■ **Available data**
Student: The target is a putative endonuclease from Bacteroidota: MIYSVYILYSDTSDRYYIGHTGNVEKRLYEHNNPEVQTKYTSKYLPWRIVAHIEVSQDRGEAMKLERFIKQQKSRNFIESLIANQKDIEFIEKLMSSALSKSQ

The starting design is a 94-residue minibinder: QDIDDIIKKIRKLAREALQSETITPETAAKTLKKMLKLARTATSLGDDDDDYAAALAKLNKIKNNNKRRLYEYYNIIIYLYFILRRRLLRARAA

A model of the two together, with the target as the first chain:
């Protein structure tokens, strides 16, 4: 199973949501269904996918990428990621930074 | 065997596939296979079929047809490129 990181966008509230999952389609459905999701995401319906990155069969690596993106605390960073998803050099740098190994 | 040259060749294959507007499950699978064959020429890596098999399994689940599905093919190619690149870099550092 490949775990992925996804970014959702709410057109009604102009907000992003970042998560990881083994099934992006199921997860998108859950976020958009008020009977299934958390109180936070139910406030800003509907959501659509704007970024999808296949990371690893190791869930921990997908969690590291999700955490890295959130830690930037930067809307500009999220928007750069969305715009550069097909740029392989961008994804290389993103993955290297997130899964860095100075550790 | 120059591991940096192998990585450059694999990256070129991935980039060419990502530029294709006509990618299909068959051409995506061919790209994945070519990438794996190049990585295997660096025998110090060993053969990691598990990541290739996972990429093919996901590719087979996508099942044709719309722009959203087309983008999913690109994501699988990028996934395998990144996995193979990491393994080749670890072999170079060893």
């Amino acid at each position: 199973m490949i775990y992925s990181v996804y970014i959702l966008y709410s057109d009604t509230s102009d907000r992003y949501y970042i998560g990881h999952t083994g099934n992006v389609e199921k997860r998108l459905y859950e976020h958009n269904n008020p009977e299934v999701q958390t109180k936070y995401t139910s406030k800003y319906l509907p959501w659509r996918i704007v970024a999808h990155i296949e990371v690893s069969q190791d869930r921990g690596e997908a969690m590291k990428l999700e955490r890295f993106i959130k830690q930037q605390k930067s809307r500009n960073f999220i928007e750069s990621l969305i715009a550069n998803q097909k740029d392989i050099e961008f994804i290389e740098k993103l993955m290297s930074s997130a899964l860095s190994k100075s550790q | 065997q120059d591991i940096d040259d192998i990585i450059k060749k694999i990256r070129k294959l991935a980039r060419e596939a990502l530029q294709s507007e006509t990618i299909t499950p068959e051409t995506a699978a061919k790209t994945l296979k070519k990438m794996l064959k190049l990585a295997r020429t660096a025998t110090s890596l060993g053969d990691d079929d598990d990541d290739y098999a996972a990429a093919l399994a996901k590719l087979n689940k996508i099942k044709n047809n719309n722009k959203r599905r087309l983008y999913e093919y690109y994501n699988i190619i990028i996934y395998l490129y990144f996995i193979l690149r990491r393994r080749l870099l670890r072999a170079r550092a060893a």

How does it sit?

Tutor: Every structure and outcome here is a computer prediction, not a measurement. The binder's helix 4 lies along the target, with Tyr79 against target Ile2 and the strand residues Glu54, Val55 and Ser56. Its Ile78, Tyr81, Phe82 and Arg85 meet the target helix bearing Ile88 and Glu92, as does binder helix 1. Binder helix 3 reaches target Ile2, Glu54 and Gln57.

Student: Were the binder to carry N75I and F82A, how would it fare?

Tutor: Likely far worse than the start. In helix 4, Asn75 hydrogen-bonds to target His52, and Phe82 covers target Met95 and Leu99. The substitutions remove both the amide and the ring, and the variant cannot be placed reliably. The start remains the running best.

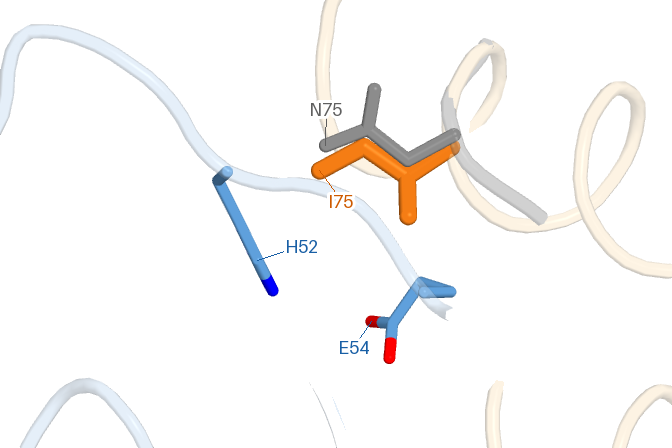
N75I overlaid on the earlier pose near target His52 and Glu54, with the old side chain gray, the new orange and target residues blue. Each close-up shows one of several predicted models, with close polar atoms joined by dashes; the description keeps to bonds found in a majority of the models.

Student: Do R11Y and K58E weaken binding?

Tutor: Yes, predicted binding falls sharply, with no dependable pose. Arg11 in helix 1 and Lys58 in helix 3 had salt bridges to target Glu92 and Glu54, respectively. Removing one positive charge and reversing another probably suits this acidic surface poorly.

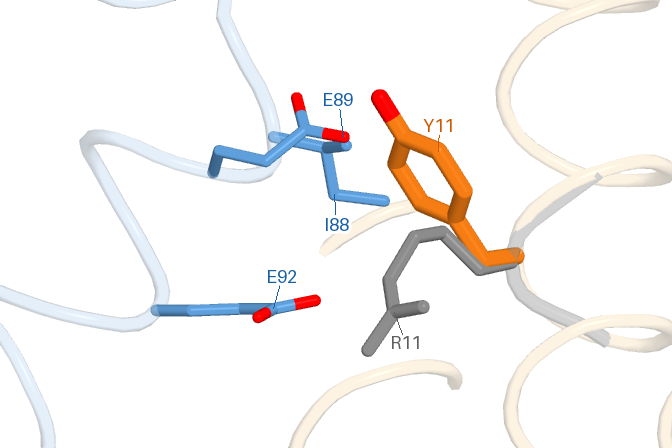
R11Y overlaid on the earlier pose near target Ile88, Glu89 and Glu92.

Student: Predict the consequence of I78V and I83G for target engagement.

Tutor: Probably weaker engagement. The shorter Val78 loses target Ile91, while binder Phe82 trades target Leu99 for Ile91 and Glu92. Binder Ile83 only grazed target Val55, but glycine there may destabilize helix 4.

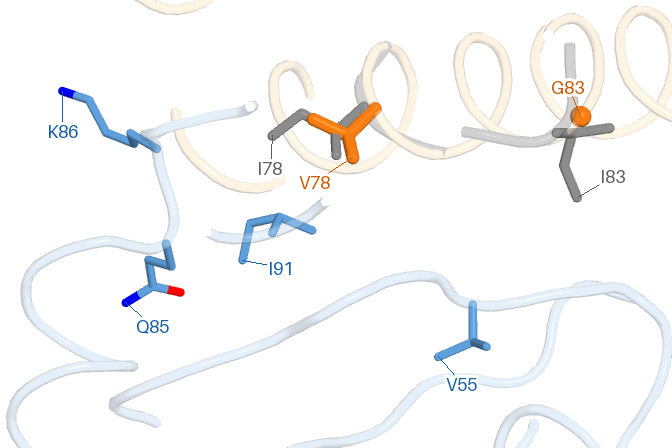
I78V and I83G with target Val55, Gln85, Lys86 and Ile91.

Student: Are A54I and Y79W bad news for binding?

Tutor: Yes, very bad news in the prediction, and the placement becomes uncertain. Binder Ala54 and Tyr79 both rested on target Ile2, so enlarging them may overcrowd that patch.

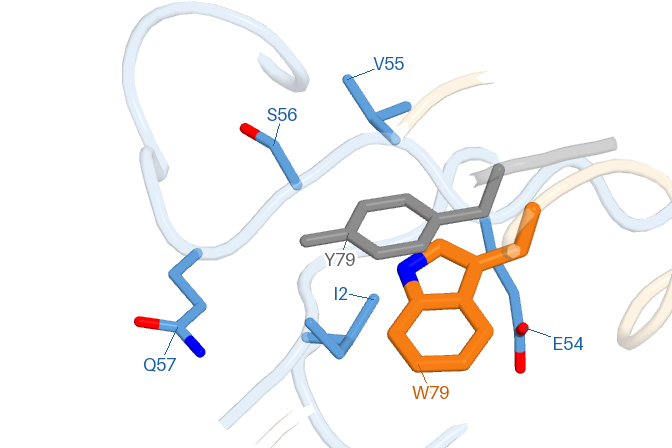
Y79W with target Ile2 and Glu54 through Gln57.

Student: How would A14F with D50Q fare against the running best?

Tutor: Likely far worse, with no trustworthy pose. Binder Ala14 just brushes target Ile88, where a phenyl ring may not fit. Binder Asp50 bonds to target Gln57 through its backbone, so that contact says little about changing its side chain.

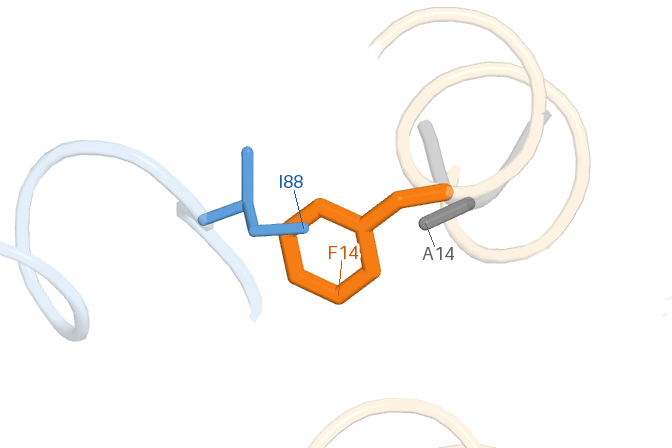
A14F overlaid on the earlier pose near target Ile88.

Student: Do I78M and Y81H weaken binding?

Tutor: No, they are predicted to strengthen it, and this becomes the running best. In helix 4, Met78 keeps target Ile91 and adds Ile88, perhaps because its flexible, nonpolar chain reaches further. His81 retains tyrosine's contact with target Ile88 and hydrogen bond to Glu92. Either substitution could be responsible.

■ **Exercise requirements**
Write out all the entries word for word, but drop the pictures.

■ **Response box**
Student: The target is a putative endonuclease from Bacteroidota: MIYSVYILYSDTSDRYYIGHTGNVEKRLYEHNNPEVQTKYTSKYLPWRIVAHIEVSQDRGEAMKLERFIKQQKSRNFIESLIANQKDIEFIEKLMSSALSKSQ

The starting design is a 94-residue minibinder: QDIDDIIKKIRKLAREALQSETITPETAAKTLKKMLKLARTATSLGDDDDDYAAALAKLNKIKNNNKRRLYEYYNIIIYLYFILRRRLLRARAA

A model of the two together, with the target as the first chain:
């Protein structure tokens, strides 16, 4: 199973949501269904996918990428990621930074 | 065997596939296979079929047809490129 990181966008509230999952389609459905999701995401319906990155069969690596993106605390960073998803050099740098190994 | 040259060749294959507007499950699978064959020429890596098999399994689940599905093919190619690149870099550092 490949775990992925996804970014959702709410057109009604102009907000992003970042998560990881083994099934992006199921997860998108859950976020958009008020009977299934958390109180936070139910406030800003509907959501659509704007970024999808296949990371690893190791869930921990997908969690590291999700955490890295959130830690930037930067809307500009999220928007750069969305715009550069097909740029392989961008994804290389993103993955290297997130899964860095100075550790 | 120059591991940096192998990585450059694999990256070129991935980039060419990502530029294709006509990618299909068959051409995506061919790209994945070519990438794996190049990585295997660096025998110090060993053969990691598990990541290739996972990429093919996901590719087979996508099942044709719309722009959203087309983008999913690109994501699988990028996934395998990144996995193979990491393994080749670890072999170079060893």
């Amino acid at each position: 199973m490949i775990y992925s990181v996804y970014i959702l966008y709410s057109d009604t509230s102009d907000r992003y949501y970042i998560g990881h999952t083994g099934n992006v389609e199921k997860r998108l459905y859950e976020h958009n269904n008020p009977e299934v999701q958390t109180k936070y995401t139910s406030k800003y319906l509907p959501w659509r996918i704007v970024a999808h990155i296949e990371v690893s069969q190791d869930r921990g690596e997908a969690m590291k990428l999700e955490r890295f993106i959130k830690q930037q605390k930067s809307r500009n960073f999220i928007e750069s990621l969305i715009a550069n998803q097909k740029d392989i050099e961008f994804i290389e740098k993103l993955m290297s930074s997130a899964l860095s190994k100075s550790q | 065997q120059d591991i940096d040259d192998i990585i450059k060749k694999i990256r070129k294959l991935a980039r060419e596939a990502l530029q294709s507007e006509t990618i299909t499950p068959e051409t995506a699978a061919k790209t994945l296979k070519k990438m794996l064959k190049l990585a295997r020429t660096a025998t110090s890596l060993g053969d990691d079929d598990d990541d290739y098999a996972a990429a093919l399994a996901k590719l087979n689940k996508i099942k044709n047809n719309n722009k959203r599905r087309l983008y999913e093919y690109y994501n699988i190619i990028i996934y395998l490129y990144f996995i193979l690149r990491r393994r080749l870099l670890r072999a170079r550092a060893a």

How does it sit?

Tutor: Every structure and outcome here is a computer prediction, not a measurement. The binder's helix 4 lies along the target, with Tyr79 against target Ile2 and the strand residues Glu54, Val55 and Ser56. Its Ile78, Tyr81, Phe82 and Arg85 meet the target helix bearing Ile88 and Glu92, as does binder helix 1. Binder helix 3 reaches target Ile2, Glu54 and Gln57.

Student: Were the binder to carry N75I and F82A, how would it fare?

Tutor: Likely far worse than the start. In helix 4, Asn75 hydrogen-bonds to target His52, and Phe82 covers target Met95 and Leu99. The substitutions remove both the amide and the ring, and the variant cannot be placed reliably. The start remains the running best.

N75I overlaid on the earlier pose near target His52 and Glu54, with the old side chain gray, the new orange and target residues blue. Each close-up shows one of several predicted models, with close polar atoms joined by dashes; the description keeps to bonds found in a majority of the models.

Student: Do R11Y and K58E weaken binding?

Tutor: Yes, predicted binding falls sharply, with no dependable pose. Arg11 in helix 1 and Lys58 in helix 3 had salt bridges to target Glu92 and Glu54, respectively. Removing one positive charge and reversing another probably suits this acidic surface poorly.

R11Y overlaid on the earlier pose near target Ile88, Glu89 and Glu92.

Student: Predict the consequence of I78V and I83G for target engagement.

Tutor: Probably weaker engagement. The shorter Val78 loses target Ile91, while binder Phe82 trades target Leu99 for Ile91 and Glu92. Binder Ile83 only grazed target Val55, but glycine there may destabilize helix 4.

I78V and I83G with target Val55, Gln85, Lys86 and Ile91.

Student: Are A54I and Y79W bad news for binding?

Tutor: Yes, very bad news in the prediction, and the placement becomes uncertain. Binder Ala54 and Tyr79 both rested on target Ile2, so enlarging them may overcrowd that patch.

Y79W with target Ile2 and Glu54 through Gln57.

Student: How would A14F with D50Q fare against the running best?

Tutor: Likely far worse, with no trustworthy pose. Binder Ala14 just brushes target Ile88, where a phenyl ring may not fit. Binder Asp50 bonds to target Gln57 through its backbone, so that contact says little about changing its side chain.

A14F overlaid on the earlier pose near target Ile88.

Student: Do I78M and Y81H weaken binding?

Tutor: No, they are predicted to strengthen it, and this becomes the running best. In helix 4, Met78 keeps target Ile91 and adds Ile88, perhaps because its flexible, nonpolar chain reaches further. His81 retains tyrosine's contact with target Ile88 and hydrogen bond to Glu92. Either substitution could be responsible.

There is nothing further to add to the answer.